# What the task requires
Exactly as written, return all the data, leaving its pictures behind.

##### Data for processing #####

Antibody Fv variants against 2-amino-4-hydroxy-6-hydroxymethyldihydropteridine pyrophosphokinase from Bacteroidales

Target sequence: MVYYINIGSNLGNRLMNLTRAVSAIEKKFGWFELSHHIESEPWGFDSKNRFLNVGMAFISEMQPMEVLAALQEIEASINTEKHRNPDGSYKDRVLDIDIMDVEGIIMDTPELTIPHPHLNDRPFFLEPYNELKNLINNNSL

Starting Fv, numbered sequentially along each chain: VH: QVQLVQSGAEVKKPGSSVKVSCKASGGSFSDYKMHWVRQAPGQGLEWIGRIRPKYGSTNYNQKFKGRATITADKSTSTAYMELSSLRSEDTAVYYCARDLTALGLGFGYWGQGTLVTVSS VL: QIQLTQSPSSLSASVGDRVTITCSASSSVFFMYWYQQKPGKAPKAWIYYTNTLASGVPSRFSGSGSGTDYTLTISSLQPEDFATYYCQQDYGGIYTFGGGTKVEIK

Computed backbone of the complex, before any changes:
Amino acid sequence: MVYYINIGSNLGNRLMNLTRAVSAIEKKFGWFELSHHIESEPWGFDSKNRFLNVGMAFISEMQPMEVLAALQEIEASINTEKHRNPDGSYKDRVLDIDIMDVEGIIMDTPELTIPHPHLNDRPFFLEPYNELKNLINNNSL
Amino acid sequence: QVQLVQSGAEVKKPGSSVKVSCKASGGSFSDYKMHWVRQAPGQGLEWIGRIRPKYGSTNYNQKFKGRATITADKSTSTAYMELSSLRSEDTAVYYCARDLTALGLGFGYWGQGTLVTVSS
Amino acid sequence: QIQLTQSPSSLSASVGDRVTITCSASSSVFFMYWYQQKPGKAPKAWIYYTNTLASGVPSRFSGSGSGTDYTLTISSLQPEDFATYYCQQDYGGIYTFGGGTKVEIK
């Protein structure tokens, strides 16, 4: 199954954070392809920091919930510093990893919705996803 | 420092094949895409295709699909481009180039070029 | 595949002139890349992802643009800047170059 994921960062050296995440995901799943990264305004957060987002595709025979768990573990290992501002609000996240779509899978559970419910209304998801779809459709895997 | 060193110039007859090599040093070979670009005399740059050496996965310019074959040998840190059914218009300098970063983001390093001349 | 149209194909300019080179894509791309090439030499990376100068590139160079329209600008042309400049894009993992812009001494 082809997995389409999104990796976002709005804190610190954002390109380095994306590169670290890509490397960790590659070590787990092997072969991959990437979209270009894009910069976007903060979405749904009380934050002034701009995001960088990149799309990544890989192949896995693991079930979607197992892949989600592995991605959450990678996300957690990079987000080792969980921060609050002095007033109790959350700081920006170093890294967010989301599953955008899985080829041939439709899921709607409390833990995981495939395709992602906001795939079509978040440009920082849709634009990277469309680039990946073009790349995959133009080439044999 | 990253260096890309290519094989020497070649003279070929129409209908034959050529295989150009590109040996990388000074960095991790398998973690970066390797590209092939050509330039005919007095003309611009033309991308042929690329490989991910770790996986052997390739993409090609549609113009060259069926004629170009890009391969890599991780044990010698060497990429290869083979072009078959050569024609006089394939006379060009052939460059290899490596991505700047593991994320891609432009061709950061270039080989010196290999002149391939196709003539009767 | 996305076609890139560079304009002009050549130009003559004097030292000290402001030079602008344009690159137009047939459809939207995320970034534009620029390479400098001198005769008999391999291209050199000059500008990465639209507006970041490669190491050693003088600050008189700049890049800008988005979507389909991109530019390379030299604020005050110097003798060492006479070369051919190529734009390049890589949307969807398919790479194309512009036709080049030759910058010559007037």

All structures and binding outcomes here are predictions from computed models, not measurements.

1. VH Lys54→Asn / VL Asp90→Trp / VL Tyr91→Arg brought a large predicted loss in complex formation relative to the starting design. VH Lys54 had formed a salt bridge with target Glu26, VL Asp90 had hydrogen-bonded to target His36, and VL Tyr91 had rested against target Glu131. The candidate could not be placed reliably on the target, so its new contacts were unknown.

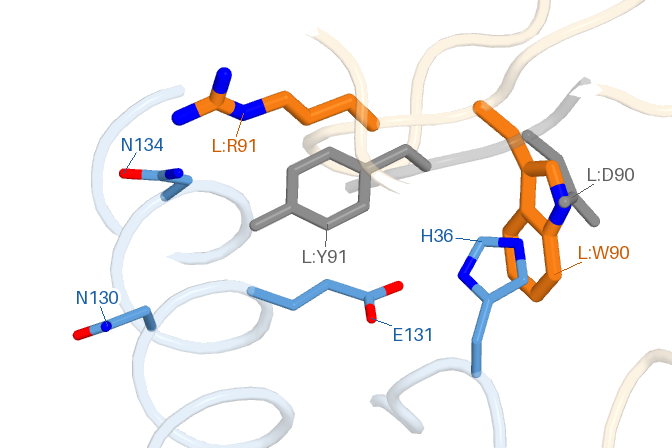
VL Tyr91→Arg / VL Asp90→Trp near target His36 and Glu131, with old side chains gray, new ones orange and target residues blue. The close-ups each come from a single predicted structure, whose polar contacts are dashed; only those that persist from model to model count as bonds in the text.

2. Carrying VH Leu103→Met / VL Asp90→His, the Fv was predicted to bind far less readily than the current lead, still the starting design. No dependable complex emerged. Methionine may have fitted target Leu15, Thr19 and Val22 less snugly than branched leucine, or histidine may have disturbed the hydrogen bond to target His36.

#####

# Response to the task
Antibody Fv variants against 2-amino-4-hydroxy-6-hydroxymethyldihydropteridine pyrophosphokinase from Bacteroidales

Target sequence: MVYYINIGSNLGNRLMNLTRAVSAIEKKFGWFELSHHIESEPWGFDSKNRFLNVGMAFISEMQPMEVLAALQEIEASINTEKHRNPDGSYKDRVLDIDIMDVEGIIMDTPELTIPHPHLNDRPFFLEPYNELKNLINNNSL

Starting Fv, numbered sequentially along each chain: VH: QVQLVQSGAEVKKPGSSVKVSCKASGGSFSDYKMHWVRQAPGQGLEWIGRIRPKYGSTNYNQKFKGRATITADKSTSTAYMELSSLRSEDTAVYYCARDLTALGLGFGYWGQGTLVTVSS VL: QIQLTQSPSSLSASVGDRVTITCSASSSVFFMYWYQQKPGKAPKAWIYYTNTLASGVPSRFSGSGSGTDYTLTISSLQPEDFATYYCQQDYGGIYTFGGGTKVEIK

Computed backbone of the complex, before any changes:
Amino acid sequence: MVYYINIGSNLGNRLMNLTRAVSAIEKKFGWFELSHHIESEPWGFDSKNRFLNVGMAFISEMQPMEVLAALQEIEASINTEKHRNPDGSYKDRVLDIDIMDVEGIIMDTPELTIPHPHLNDRPFFLEPYNELKNLINNNSL
Amino acid sequence: QVQLVQSGAEVKKPGSSVKVSCKASGGSFSDYKMHWVRQAPGQGLEWIGRIRPKYGSTNYNQKFKGRATITADKSTSTAYMELSSLRSEDTAVYYCARDLTALGLGFGYWGQGTLVTVSS
Amino acid sequence: QIQLTQSPSSLSASVGDRVTITCSASSSVFFMYWYQQKPGKAPKAWIYYTNTLASGVPSRFSGSGSGTDYTLTISSLQPEDFATYYCQQDYGGIYTFGGGTKVEIK
């Protein structure tokens, strides 16, 4: 199954954070392809920091919930510093990893919705996803 | 420092094949895409295709699909481009180039070029 | 595949002139890349992802643009800047170059 994921960062050296995440995901799943990264305004957060987002595709025979768990573990290992501002609000996240779509899978559970419910209304998801779809459709895997 | 060193110039007859090599040093070979670009005399740059050496996965310019074959040998840190059914218009300098970063983001390093001349 | 149209194909300019080179894509791309090439030499990376100068590139160079329209600008042309400049894009993992812009001494 082809997995389409999104990796976002709005804190610190954002390109380095994306590169670290890509490397960790590659070590787990092997072969991959990437979209270009894009910069976007903060979405749904009380934050002034701009995001960088990149799309990544890989192949896995693991079930979607197992892949989600592995991605959450990678996300957690990079987000080792969980921060609050002095007033109790959350700081920006170093890294967010989301599953955008899985080829041939439709899921709607409390833990995981495939395709992602906001795939079509978040440009920082849709634009990277469309680039990946073009790349995959133009080439044999 | 990253260096890309290519094989020497070649003279070929129409209908034959050529295989150009590109040996990388000074960095991790398998973690970066390797590209092939050509330039005919007095003309611009033309991308042929690329490989991910770790996986052997390739993409090609549609113009060259069926004629170009890009391969890599991780044990010698060497990429290869083979072009078959050569024609006089394939006379060009052939460059290899490596991505700047593991994320891609432009061709950061270039080989010196290999002149391939196709003539009767 | 996305076609890139560079304009002009050549130009003559004097030292000290402001030079602008344009690159137009047939459809939207995320970034534009620029390479400098001198005769008999391999291209050199000059500008990465639209507006970041490669190491050693003088600050008189700049890049800008988005979507389909991109530019390379030299604020005050110097003798060492006479070369051919190529734009390049890589949307969807398919790479194309512009036709080049030759910058010559007037």

All structures and binding outcomes here are predictions from computed models, not measurements.

1. VH Lys54→Asn / VL Asp90→Trp / VL Tyr91→Arg brought a large predicted loss in complex formation relative to the starting design. VH Lys54 had formed a salt bridge with target Glu26, VL Asp90 had hydrogen-bonded to target His36, and VL Tyr91 had rested against target Glu131. The candidate could not be placed reliably on the target, so its new contacts were unknown.

VL Tyr91→Arg / VL Asp90→Trp near target His36 and Glu131, with old side chains gray, new ones orange and target residues blue. The close-ups each come from a single predicted structure, whose polar contacts are dashed; only those that persist from model to model count as bonds in the text.

2. Carrying VH Leu103→Met / VL Asp90→His, the Fv was predicted to bind far less readily than the current lead, still the starting design. No dependable complex emerged. Methionine may have fitted target Leu15, Thr19 and Val22 less snugly than branched leucine, or histidine may have disturbed the hydrogen bond to target His36.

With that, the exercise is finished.